Bowie continued: “I think I often approach things like that; my eyes are very sensitive to what they receive and that can often help me make a first assessment. So I liked rock because of the way it looked and I liked jazz because of the way it looked, and from that I was able to sort of get into it. I feel jazz may have set me off on this idea that ‘planned accidents’ are truly wonderful experiences in music.”

Lou Reed

For Lou Reed, the brilliance of jazz lay in its attitude. “Hearing Ornette Coleman [at Manhattan’s Five Spot in 1959] gave me license to kill,” he said. “To tell you the truth, I don’t think I heard the show from in the club. I didn’t have enough money, so I heard it from outside. Having said that, Ornette’s free jazz made me think: ‘What a great thing to do on electric guitar!’ I thought a distorted electric guitar sounded like a sax or a sax section.”

The group’s free-form jazz may even have inspired post-Velvet Underground albums like Metal Machine Music: “There’s something to be said for a free-form thing, where you just follow the feedback,” he continued. “I have a good sense of pitch, and I wasn’t playing the guitar as a normal instrument, but as a feedback instrument. I thought, with a good sense of pitch, there were wonderful things you could do with it. And if you could be loose with it, you could generate a lot of stuff.”

Lars Ulrich

It’s a testament to jazz music that even metalheads like Metallica’s Lars Ulrich have a certain reverence for the genre. “My dad owned a jazz club in Copenhagen in the ’50s and would review jazz for a lot of newspapers. So I grew up in a very musical environment,” he once recalled. “He was always playing records by Miles Davis, Ornette Coleman, John Coltrane and Charlie Parker, and then he started getting into the Doors and Jimi Hendrix.
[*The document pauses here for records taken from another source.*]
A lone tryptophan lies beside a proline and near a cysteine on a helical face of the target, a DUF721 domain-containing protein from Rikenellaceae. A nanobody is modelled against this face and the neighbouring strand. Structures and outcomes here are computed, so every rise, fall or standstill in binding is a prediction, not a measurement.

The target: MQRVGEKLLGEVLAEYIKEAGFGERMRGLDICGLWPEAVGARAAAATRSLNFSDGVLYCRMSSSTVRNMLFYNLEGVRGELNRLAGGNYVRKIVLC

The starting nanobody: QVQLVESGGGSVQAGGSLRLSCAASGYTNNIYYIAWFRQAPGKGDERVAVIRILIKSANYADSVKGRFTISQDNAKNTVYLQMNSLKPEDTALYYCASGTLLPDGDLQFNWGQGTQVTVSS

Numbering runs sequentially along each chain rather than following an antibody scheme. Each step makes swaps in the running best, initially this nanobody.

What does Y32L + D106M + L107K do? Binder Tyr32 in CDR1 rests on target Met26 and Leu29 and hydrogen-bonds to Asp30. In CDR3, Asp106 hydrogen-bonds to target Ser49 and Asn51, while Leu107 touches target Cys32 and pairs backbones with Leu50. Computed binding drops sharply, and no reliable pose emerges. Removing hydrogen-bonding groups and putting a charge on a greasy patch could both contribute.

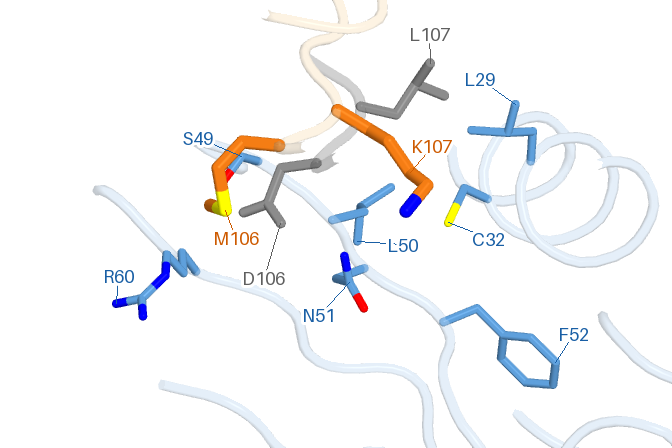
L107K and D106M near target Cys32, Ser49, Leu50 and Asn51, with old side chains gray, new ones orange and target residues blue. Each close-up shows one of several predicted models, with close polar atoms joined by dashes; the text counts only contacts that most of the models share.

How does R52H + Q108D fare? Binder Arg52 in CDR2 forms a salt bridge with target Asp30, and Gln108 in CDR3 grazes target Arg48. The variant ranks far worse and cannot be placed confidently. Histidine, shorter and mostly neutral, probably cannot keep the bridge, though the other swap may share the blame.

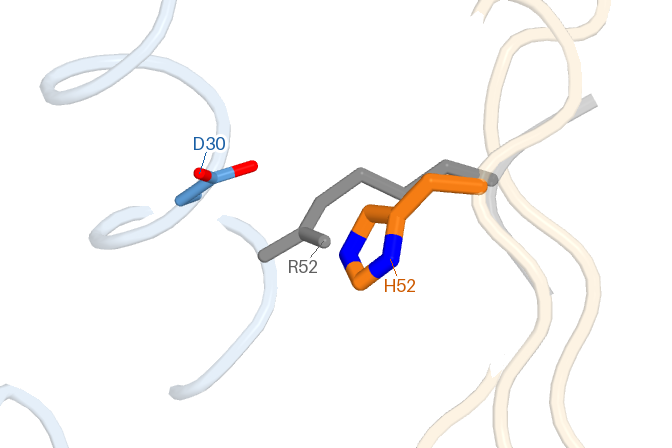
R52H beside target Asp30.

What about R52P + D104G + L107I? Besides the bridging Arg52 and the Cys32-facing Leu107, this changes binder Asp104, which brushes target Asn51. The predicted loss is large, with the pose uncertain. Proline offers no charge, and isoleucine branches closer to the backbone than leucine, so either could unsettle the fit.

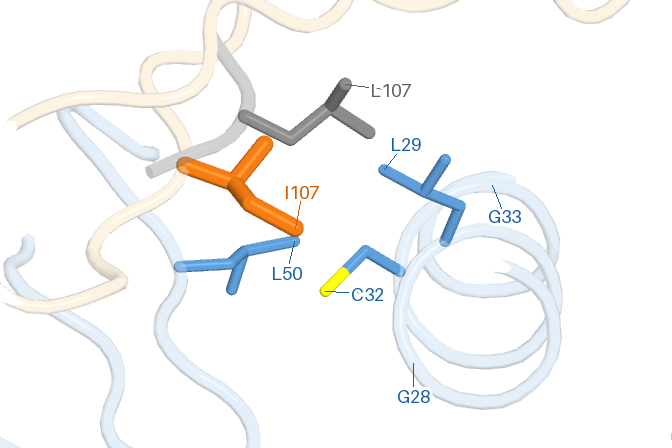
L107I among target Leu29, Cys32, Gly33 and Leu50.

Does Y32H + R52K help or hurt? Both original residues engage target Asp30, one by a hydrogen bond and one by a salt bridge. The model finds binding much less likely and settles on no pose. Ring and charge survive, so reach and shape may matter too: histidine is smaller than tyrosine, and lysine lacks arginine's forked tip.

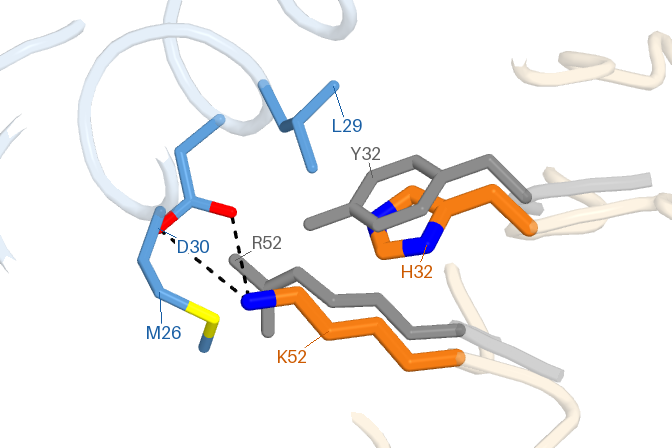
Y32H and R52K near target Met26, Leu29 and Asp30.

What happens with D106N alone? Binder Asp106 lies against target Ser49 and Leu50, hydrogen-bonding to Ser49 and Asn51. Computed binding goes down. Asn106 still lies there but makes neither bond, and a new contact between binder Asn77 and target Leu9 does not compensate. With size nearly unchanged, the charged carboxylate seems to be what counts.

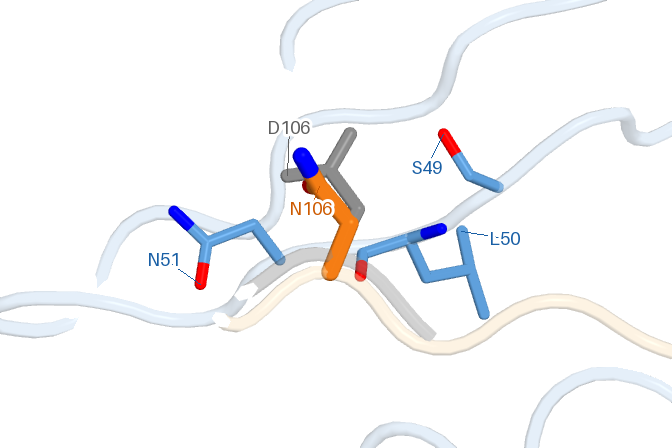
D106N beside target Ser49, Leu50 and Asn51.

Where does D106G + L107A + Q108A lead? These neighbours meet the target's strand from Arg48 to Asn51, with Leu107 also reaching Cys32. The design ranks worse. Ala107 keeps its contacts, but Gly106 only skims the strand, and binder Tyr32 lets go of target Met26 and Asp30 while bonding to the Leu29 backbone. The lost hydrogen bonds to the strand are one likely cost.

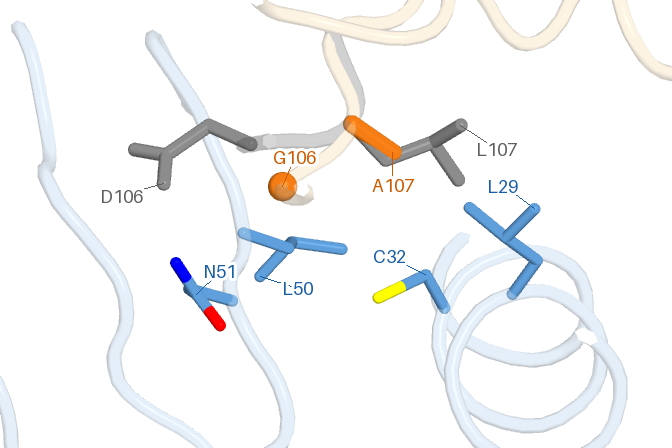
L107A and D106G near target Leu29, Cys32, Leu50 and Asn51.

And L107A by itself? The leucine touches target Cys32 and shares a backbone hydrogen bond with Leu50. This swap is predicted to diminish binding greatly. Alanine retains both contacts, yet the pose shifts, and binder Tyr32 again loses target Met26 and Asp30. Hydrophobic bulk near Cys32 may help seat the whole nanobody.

He was very open-minded.”

Ulrich was hesitant to embrace the genre at first, admitting that he was always more enthusiastic about Deep purple’s ‘Ian Paice than Max Roach or Elvin Jones: “My dad would play a lot of jazz for me, which I could respect, and he’d pound these ideas into me, like ‘playing sideways.’ And he’d always say, ‘Don’t be too square in your drumming.’ Because in rock and metal, everything is always in 4/4. And he’d challenge me, when I was learning, to break things up into weird time signatures. And that happened later on with [Metallica] albums like Master of Puppets.

Derek Trucks

For Derek Trucks of The Allman Brothers, jazz was a reminder of why he’d got into music in the first place. “For me, the key is looking back to when it was pure and when it was done for the love of music,” he began. “If you’re serious about music, you have to search back to when it was really honest, whether it’s Delta-blues by Bukka White and Son House, or jazz. You have to go the source. Coltrane was listening to a lot of Indian music at the end; Charlie Christian was trying to play like a horn player. So I try to dig into that.

“There’s something about that whole era of music,” he concluded, “most of the musicians then had such sincerity. When you have people like Barney and Tal Farlow, great things happen. That’s the problem now; there’s not a community of musicians bouncing off each other, like there was back then.”